● **Action item**
Write out, without any change, the lines in the material below that run from the line with "All structures and effects" through the line with "F5->N near target", both included.

○ ○ ○ ○ ○ ○ ○

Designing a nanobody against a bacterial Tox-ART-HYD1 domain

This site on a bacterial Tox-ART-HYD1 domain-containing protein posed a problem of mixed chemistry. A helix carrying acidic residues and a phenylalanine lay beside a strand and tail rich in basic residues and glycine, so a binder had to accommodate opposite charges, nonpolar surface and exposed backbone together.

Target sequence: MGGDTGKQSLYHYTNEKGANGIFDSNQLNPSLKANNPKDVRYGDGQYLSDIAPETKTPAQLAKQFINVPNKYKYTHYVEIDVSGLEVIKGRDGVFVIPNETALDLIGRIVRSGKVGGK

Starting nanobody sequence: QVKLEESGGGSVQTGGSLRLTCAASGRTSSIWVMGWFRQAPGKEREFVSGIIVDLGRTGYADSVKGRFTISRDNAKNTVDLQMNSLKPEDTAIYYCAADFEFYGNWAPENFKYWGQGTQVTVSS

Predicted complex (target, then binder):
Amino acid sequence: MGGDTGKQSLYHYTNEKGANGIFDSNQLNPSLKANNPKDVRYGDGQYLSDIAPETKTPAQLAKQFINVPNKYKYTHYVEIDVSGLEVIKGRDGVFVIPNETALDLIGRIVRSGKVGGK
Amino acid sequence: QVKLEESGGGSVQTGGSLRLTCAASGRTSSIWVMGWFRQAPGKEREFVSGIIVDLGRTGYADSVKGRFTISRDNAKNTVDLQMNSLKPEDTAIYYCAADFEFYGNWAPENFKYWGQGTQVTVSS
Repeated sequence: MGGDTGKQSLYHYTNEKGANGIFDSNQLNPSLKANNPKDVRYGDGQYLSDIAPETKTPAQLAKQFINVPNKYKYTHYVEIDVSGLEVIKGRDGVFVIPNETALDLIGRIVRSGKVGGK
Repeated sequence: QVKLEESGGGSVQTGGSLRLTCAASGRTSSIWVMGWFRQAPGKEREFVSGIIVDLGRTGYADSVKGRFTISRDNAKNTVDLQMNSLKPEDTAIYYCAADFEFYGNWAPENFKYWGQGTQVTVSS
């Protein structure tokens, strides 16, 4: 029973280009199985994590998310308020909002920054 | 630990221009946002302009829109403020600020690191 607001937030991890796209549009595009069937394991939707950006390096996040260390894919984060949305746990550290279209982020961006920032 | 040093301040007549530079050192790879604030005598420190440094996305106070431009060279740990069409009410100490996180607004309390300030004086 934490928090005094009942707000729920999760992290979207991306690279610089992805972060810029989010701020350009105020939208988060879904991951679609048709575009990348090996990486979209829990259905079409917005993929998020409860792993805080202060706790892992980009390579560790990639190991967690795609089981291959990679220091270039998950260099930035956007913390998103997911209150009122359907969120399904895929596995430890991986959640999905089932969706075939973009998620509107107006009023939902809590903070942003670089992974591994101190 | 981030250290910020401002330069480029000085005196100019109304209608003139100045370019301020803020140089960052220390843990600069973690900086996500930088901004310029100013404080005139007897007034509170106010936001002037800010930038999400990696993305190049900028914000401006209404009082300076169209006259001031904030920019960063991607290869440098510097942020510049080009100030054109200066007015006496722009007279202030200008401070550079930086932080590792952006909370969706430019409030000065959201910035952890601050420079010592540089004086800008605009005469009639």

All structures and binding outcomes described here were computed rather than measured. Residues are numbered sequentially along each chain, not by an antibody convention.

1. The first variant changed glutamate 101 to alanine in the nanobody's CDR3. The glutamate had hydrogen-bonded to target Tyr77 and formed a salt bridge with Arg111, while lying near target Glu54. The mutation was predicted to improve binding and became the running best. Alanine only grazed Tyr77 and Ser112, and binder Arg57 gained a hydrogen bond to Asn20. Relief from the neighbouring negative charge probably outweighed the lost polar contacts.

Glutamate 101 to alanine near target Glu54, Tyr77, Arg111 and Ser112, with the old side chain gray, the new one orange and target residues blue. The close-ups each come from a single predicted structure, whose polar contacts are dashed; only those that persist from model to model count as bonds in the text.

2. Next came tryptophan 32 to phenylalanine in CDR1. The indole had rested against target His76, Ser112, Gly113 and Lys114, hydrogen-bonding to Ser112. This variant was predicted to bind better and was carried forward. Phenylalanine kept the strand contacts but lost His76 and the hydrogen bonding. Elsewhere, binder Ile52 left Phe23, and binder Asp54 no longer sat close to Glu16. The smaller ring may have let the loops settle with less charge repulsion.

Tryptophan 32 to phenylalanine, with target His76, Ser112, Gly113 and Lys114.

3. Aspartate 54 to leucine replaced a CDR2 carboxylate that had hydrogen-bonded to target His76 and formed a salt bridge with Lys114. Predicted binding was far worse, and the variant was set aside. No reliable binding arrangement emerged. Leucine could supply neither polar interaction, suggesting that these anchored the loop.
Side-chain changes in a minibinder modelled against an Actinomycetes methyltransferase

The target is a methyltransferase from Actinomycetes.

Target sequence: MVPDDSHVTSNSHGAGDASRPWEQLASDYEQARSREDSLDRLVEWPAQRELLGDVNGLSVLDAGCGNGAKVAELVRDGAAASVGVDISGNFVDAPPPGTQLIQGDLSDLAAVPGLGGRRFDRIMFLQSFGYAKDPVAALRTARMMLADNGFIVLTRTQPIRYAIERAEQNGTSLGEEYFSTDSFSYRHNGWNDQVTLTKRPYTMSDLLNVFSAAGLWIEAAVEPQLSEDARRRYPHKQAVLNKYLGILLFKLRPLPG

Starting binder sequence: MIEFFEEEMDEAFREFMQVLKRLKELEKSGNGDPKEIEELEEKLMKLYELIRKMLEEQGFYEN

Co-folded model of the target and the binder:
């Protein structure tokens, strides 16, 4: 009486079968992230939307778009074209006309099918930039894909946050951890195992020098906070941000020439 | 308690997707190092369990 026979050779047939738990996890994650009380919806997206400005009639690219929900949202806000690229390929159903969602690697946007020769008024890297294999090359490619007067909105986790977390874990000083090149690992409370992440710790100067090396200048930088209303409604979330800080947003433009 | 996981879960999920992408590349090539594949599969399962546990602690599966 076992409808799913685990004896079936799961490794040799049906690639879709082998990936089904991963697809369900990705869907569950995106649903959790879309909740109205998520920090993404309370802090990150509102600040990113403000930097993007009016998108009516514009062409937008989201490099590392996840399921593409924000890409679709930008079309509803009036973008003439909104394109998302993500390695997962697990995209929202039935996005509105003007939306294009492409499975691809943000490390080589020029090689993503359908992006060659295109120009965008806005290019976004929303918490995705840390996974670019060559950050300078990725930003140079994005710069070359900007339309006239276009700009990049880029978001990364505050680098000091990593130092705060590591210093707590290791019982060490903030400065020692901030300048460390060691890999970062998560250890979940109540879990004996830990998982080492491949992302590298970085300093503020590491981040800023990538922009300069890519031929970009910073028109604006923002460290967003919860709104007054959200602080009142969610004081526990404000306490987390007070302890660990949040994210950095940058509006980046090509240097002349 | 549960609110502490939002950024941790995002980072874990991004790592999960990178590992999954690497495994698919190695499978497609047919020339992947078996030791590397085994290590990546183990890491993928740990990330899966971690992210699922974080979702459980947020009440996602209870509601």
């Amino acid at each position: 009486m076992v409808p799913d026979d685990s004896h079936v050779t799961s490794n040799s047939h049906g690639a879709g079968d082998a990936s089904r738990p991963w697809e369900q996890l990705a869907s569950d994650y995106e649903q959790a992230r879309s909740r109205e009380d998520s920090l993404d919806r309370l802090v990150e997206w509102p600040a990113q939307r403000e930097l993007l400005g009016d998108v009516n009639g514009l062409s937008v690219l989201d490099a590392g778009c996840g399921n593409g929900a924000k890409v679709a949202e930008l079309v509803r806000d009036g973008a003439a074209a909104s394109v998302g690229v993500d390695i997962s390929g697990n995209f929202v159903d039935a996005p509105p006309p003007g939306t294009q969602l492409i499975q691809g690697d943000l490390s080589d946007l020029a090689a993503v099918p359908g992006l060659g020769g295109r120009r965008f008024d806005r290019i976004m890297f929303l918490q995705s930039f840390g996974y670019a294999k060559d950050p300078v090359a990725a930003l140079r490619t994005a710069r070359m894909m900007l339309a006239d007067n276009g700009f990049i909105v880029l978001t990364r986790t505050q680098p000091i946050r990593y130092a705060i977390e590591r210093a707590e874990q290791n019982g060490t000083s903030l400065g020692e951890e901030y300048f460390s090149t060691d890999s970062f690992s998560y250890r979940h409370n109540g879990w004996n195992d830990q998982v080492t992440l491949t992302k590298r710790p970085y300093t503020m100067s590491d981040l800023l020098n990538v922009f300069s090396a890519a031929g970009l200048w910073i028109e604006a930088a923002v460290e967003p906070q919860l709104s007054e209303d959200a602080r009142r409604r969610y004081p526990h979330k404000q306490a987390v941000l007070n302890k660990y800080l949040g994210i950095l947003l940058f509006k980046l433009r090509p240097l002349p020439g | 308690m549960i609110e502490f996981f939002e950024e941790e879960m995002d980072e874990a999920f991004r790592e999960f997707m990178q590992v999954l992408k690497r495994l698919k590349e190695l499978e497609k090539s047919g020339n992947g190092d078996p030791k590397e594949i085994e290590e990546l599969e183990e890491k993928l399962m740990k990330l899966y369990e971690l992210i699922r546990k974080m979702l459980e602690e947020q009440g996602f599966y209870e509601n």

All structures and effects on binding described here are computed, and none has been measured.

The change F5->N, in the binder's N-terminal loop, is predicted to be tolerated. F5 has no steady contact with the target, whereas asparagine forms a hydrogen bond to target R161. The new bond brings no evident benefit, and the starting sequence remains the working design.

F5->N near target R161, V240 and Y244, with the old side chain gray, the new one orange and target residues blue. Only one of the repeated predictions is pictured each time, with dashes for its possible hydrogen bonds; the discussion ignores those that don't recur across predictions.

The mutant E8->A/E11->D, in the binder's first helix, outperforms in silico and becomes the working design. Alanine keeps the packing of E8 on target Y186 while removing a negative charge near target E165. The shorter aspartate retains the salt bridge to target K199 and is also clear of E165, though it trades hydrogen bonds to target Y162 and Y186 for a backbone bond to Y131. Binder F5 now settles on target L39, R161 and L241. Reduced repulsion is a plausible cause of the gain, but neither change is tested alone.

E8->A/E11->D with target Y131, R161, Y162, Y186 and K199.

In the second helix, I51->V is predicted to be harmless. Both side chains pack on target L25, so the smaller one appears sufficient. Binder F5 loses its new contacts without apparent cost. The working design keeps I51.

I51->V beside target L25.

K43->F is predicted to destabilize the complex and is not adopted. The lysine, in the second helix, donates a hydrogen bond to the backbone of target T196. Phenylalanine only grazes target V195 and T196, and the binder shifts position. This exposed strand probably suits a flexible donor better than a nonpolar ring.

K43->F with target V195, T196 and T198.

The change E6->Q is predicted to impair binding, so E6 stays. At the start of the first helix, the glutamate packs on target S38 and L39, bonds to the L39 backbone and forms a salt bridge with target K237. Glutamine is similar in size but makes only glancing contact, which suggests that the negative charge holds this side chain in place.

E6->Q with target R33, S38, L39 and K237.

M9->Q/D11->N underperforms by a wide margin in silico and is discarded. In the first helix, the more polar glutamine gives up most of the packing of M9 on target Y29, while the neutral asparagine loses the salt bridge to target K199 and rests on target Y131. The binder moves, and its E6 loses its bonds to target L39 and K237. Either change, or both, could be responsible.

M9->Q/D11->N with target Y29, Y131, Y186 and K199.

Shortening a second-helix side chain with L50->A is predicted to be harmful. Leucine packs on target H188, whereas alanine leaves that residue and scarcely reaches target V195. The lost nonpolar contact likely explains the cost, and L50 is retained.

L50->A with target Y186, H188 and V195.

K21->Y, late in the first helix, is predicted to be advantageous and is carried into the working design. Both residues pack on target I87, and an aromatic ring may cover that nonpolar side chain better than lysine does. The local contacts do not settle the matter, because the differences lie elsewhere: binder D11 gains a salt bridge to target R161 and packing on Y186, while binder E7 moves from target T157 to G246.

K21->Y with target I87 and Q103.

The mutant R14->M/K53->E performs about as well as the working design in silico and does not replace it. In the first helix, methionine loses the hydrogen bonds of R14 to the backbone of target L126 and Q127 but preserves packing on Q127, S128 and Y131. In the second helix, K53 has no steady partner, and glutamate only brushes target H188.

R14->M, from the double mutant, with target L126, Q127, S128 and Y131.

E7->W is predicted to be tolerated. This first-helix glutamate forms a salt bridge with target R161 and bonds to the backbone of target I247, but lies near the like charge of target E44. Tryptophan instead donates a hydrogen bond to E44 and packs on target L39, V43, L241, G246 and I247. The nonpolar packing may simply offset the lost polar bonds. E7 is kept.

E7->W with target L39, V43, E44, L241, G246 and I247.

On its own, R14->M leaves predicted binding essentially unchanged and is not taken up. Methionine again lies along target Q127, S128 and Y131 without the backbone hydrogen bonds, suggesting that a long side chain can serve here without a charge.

○ ○ ○ ○ ○ ○ ○

● **Answer below**
All structures and effects on binding described here are computed, and none has been measured.

The change F5->N, in the binder's N-terminal loop, is predicted to be tolerated. F5 has no steady contact with the target, whereas asparagine forms a hydrogen bond to target R161. The new bond brings no evident benefit, and the starting sequence remains the working design.

F5->N near target R161, V240 and Y244, with the old side chain gray, the new one orange and target residues blue. Only one of the repeated predictions is pictured each time, with dashes for its possible hydrogen bonds; the discussion ignores those that don't recur across predictions.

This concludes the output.